On heels of NYT report, MACC opens book on politically-linked Chinese national in Bukit Besi mining deal

KUALA LUMPUR, Nov 21 ― The Malaysian Anti-Corruption Commission (MACC) said today it will investigate a Chinese businessman with reportedly close ties to politicians in the ruling Barisan Nasional (BN) coalition had used his links to help his company profit from a lucrative iron ore mining deal in Bukit Besi, Terengganu earlier this year.

MACC’s head of investigations Datuk Mohd Jamidan Abdullah said the commission viewed the allegations seriously and will seek to meet with Li Yang, the chairman and chief executive of Chinese-controlled CAA Resources who had detailed his dealings with an interview with the New York Times (NYT) recently.

“The MACC views the claims made by Li Yang seriously… we will meet with Li Yang to get further details,” Jamidan said in a statement.

The MACC official also noted that the Li Yang's revelation that his “Datuk” titles were purchased was a serious allegation and an affront to Malaysia's monarchy.

“The allegations made by Li Yang can damage the reputation of the Palace where a middle man is taking advantage is likely to have tried and solicit money from businessmen.

“The MACC would take serious and stern action if it was indeed found that bribes were paid to facilitate businesses,” he said.

Jamidan added that the MACC had in the past charged and convicted those found guilty in such cases, citing one case where a contractor was jailed for five years and fined RM50,000 for trying to solicit money for the title “Datuk Seri” from the Perak palace.

Li Yang had recently told the NYT in a report published yesterday that with the support of national leaders and the royalty, “you can do anything you want” in Malaysia.

“If you’ve got these two to support you, then you can do anything you want, because the natural resources are all controlled by them,” he was quoted saying by the widely-read American newspaper.

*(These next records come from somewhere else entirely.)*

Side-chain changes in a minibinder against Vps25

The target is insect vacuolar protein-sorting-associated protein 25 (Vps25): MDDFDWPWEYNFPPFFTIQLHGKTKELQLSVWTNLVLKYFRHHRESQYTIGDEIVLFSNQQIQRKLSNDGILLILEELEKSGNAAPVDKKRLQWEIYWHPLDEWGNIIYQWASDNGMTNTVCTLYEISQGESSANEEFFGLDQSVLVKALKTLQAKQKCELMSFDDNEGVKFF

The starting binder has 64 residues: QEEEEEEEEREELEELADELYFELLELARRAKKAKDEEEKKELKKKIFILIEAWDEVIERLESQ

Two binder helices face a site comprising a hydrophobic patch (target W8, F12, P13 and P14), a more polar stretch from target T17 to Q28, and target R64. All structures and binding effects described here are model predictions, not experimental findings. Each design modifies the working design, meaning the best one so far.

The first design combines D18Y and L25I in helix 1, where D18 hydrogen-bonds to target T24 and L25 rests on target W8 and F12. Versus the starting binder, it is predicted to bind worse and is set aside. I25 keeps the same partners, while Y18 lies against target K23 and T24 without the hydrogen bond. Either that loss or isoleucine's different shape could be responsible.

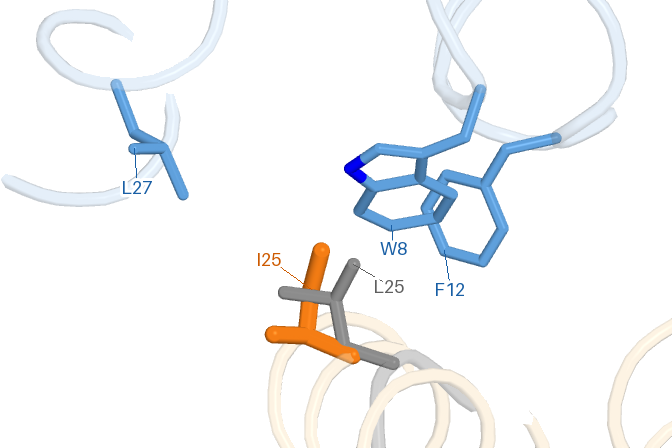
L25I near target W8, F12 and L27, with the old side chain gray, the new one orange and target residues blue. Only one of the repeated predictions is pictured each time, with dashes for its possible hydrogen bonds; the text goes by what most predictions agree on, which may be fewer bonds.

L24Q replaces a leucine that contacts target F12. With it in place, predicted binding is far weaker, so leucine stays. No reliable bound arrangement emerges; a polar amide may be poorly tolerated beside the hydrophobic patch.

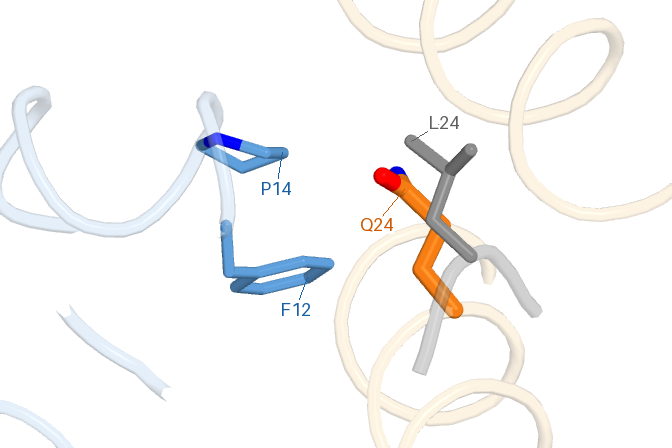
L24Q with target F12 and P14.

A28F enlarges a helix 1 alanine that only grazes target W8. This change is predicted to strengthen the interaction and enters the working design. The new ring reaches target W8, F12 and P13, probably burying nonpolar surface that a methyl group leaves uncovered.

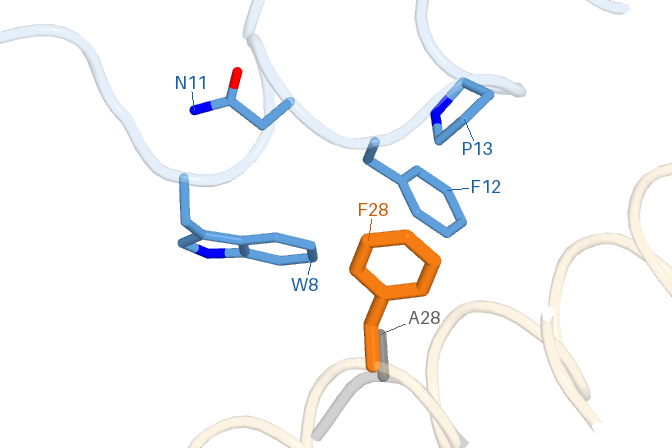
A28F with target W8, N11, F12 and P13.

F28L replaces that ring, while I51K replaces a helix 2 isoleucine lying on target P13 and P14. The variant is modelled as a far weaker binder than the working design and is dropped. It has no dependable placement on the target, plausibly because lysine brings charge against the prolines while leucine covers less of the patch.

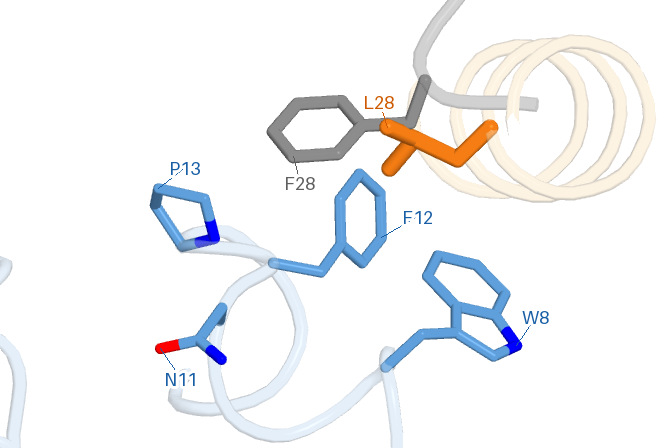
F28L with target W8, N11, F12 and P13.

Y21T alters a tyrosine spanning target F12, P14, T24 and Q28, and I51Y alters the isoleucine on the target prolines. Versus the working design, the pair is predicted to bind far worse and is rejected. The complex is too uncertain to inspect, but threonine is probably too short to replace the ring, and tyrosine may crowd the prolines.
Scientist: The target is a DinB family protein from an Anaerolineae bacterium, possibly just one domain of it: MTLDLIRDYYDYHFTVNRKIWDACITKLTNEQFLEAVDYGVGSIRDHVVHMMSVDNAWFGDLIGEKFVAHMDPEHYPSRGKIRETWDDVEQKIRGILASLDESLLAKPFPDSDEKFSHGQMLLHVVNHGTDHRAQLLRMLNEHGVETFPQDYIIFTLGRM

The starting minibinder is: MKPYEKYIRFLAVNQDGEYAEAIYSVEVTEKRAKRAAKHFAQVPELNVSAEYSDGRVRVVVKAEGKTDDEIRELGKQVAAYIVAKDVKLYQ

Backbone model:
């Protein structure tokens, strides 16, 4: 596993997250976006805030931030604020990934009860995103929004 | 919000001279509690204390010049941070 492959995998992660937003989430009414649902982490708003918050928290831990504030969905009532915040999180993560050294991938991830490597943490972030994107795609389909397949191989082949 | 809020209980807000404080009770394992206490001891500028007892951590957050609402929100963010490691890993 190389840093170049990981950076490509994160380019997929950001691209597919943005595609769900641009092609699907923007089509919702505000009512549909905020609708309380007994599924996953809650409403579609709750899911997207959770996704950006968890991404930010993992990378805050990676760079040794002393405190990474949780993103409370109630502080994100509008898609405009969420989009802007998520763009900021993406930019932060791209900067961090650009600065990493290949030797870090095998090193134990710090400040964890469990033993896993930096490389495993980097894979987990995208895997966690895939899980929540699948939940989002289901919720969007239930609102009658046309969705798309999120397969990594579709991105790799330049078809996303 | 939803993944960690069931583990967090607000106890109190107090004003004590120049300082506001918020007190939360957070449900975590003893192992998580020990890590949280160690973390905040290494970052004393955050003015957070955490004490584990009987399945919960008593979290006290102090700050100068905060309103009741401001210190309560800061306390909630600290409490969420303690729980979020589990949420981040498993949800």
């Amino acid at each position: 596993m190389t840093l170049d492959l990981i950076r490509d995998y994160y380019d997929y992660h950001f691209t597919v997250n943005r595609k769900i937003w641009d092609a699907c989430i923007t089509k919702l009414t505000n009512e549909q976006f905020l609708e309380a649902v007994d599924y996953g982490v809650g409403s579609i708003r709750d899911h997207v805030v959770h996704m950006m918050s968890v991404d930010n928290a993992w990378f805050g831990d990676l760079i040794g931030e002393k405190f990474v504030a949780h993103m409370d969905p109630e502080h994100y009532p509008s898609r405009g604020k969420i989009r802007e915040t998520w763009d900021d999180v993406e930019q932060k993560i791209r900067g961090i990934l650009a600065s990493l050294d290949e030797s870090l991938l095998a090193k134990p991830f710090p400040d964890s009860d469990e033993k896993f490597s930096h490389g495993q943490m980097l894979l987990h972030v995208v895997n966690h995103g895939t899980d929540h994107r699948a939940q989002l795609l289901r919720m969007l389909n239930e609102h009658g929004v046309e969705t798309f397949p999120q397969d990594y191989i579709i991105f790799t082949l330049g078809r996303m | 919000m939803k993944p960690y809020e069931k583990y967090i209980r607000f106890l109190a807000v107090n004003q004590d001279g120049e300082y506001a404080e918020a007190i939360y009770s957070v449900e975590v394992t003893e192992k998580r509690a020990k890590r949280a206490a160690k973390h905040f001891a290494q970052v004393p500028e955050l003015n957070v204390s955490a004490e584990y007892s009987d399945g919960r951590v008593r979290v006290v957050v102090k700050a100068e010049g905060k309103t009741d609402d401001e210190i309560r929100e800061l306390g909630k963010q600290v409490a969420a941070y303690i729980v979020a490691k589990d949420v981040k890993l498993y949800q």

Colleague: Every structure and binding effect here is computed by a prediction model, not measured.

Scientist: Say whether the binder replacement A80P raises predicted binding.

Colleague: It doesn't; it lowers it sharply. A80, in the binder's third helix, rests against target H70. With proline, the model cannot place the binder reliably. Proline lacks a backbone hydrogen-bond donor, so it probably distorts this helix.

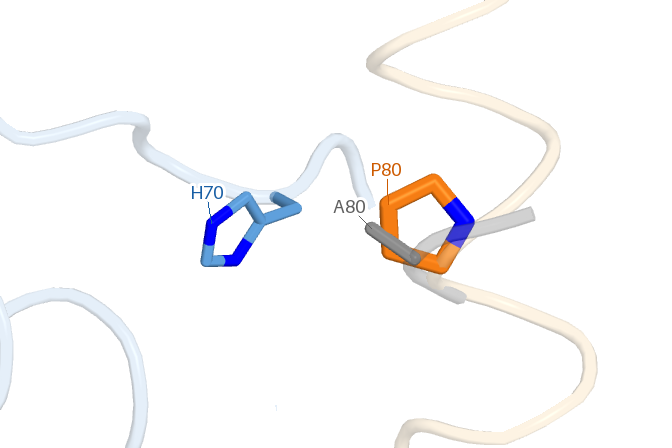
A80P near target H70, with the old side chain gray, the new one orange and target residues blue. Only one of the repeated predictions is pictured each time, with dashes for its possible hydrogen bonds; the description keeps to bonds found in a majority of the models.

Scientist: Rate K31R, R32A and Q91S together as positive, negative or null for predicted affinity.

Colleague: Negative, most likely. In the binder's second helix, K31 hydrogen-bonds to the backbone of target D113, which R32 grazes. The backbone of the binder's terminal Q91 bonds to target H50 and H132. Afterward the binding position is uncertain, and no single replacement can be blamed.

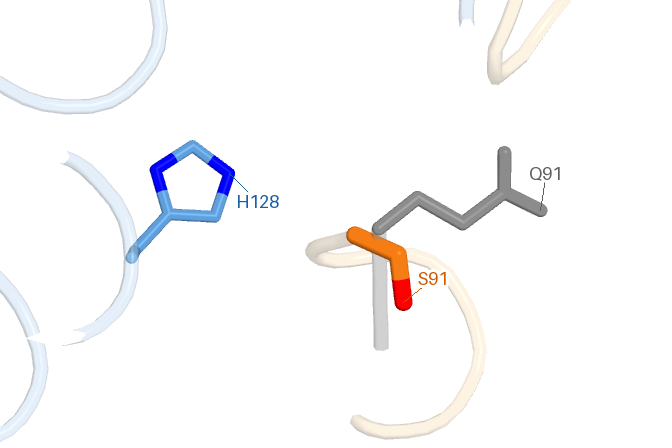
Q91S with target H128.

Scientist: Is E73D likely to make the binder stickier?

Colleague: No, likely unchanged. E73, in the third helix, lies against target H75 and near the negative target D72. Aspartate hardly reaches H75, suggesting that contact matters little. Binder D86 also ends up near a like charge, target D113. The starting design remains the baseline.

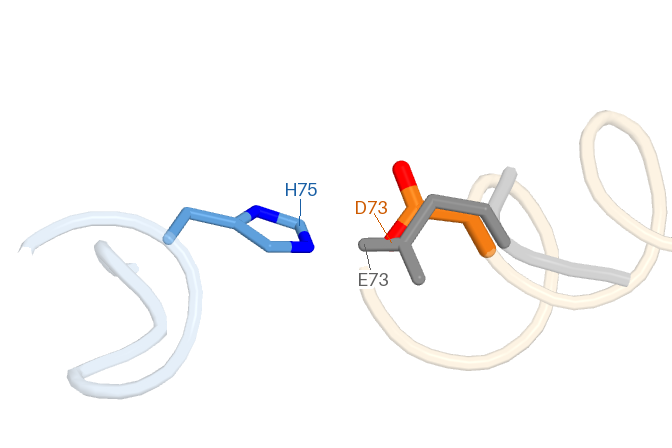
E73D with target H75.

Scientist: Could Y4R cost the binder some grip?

The article went on to claim that the China national had paid for each of the “ruling party politicians” with indirect stakes in the mines to receive the “Datuk” titles. Each title cost him some US$100,000 (RM330,000).

The NYT observed that although such agreements are deemed as corruption by some groups here, Yang said he was just following what he believed was a common practice in Malaysia.

Adding to that, Yang’s company has also circumvented a requirement to prepare an environmental impact assessment (EIA) for its operations by erecting an eight-foot-high corrugated-steel fence across the middle of the site and calling it two mines, the NYT wrote.

The paper said that as the size of each of CAA’s “two” mines is below 500 acres, there was no need for an EIA approval from local environmental regulators.

With license in hand, CAA Resources is now clearing Bukit Besi, famously known as “Iron Hill”, which was once the site of the world’s largest iron ore mine.

In 1971, however, the mine was closed, reportedly due to depleting iron ore, bureaucracy and union troubles, and has remained somewhat idle for the next four decades.

But CAA Resources, having sidestepped local curbs, now sees potential in its “Iron Hill” investment, despite the plummeting global prices of iron ore.